WHAT IS BEING ASKED
Output only the lines below from the one containing "## Mutant 4: I61→V" to the one containing "## Mutant 7: I13→V, K44→I, R64→Y", exactly as written, both ends kept.

SOURCE DATA
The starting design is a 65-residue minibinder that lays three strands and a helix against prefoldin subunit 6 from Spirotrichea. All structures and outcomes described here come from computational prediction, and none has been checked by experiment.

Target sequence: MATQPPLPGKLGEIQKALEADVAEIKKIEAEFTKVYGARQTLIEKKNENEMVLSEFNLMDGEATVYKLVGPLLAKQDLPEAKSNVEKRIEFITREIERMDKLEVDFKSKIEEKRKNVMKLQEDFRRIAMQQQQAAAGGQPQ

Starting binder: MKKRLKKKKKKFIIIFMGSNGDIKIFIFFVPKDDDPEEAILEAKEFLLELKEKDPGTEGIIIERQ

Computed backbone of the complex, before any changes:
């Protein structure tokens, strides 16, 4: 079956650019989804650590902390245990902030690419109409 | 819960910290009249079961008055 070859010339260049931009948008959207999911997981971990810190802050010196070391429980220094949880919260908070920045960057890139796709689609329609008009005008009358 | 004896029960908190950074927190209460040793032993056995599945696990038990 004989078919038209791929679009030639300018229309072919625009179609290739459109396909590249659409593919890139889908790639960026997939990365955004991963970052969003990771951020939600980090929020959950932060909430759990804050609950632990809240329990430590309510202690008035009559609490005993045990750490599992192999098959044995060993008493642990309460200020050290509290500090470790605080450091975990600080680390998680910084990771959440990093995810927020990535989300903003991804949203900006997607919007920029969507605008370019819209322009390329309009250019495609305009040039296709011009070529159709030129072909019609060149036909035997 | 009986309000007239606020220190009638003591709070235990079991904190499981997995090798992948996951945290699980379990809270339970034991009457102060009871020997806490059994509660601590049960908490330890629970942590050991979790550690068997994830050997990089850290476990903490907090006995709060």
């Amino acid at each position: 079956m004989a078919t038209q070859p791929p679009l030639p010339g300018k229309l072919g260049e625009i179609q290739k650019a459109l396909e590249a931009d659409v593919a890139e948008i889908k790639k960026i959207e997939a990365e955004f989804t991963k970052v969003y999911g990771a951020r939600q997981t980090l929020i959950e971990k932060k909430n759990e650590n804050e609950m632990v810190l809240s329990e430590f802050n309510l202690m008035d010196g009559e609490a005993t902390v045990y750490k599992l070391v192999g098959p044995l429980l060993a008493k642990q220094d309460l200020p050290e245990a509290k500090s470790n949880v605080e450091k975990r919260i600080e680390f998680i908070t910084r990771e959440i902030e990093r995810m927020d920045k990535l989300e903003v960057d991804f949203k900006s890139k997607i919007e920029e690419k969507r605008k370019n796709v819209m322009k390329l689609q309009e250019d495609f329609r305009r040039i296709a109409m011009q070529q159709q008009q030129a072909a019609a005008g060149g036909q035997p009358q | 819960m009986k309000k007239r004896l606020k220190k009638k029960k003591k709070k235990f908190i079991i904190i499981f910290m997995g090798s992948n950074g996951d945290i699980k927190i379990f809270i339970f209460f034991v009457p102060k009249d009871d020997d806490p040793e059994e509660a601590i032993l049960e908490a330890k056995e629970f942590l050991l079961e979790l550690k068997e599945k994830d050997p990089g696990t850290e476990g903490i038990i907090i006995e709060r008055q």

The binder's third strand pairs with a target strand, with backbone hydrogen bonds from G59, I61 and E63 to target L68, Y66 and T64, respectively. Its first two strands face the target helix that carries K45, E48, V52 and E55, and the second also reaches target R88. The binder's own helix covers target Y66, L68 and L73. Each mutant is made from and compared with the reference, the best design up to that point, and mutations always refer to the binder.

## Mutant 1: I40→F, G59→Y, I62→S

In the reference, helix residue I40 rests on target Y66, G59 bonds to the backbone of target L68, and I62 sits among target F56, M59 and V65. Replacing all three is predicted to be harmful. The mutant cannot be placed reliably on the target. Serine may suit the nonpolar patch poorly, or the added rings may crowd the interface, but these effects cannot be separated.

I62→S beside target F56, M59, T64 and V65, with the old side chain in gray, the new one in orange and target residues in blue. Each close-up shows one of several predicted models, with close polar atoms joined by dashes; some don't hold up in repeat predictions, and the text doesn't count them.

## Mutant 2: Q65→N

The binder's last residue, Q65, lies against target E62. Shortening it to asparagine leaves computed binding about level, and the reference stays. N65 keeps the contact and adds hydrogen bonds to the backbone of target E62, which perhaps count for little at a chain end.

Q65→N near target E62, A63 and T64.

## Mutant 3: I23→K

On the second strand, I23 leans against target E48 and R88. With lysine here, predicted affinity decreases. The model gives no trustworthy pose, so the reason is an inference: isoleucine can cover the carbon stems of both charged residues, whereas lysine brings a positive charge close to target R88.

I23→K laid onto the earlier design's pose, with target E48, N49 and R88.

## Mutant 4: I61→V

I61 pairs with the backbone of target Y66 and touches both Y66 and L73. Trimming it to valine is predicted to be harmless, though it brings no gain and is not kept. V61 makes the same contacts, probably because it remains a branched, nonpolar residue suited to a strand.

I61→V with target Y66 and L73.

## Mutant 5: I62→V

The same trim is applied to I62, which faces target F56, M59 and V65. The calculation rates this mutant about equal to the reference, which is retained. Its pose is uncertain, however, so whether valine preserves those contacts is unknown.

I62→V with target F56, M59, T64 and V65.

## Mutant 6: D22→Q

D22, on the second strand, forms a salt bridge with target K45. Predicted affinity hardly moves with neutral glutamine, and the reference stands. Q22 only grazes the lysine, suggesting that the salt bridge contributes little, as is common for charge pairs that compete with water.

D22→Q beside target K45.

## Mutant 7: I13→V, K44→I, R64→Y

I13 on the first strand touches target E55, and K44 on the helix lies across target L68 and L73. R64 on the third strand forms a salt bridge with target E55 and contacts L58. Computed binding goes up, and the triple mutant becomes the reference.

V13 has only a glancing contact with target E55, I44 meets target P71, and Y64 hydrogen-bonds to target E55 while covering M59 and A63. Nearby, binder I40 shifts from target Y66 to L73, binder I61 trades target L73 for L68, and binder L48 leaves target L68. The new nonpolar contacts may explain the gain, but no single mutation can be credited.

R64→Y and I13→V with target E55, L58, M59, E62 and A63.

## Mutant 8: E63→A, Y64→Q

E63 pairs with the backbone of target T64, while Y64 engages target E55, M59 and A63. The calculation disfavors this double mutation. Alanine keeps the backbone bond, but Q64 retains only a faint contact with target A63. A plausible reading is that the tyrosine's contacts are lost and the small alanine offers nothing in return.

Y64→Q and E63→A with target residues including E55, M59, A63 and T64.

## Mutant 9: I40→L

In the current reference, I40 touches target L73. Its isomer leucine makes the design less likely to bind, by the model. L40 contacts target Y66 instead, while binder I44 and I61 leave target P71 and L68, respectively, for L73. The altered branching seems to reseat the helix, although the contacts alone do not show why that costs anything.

FINAL ANSWER
## Mutant 4: I61→V

I61 pairs with the backbone of target Y66 and touches both Y66 and L73. Trimming it to valine is predicted to be harmless, though it brings no gain and is not kept. V61 makes the same contacts, probably because it remains a branched, nonpolar residue suited to a strand.

I61→V with target Y66 and L73.

## Mutant 5: I62→V

The same trim is applied to I62, which faces target F56, M59 and V65. The calculation rates this mutant about equal to the reference, which is retained. Its pose is uncertain, however, so whether valine preserves those contacts is unknown.

I62→V with target F56, M59, T64 and V65.

## Mutant 6: D22→Q

D22, on the second strand, forms a salt bridge with target K45. Predicted affinity hardly moves with neutral glutamine, and the reference stands. Q22 only grazes the lysine, suggesting that the salt bridge contributes little, as is common for charge pairs that compete with water.

D22→Q beside target K45.

## Mutant 7: I13→V, K44→I, R64→Y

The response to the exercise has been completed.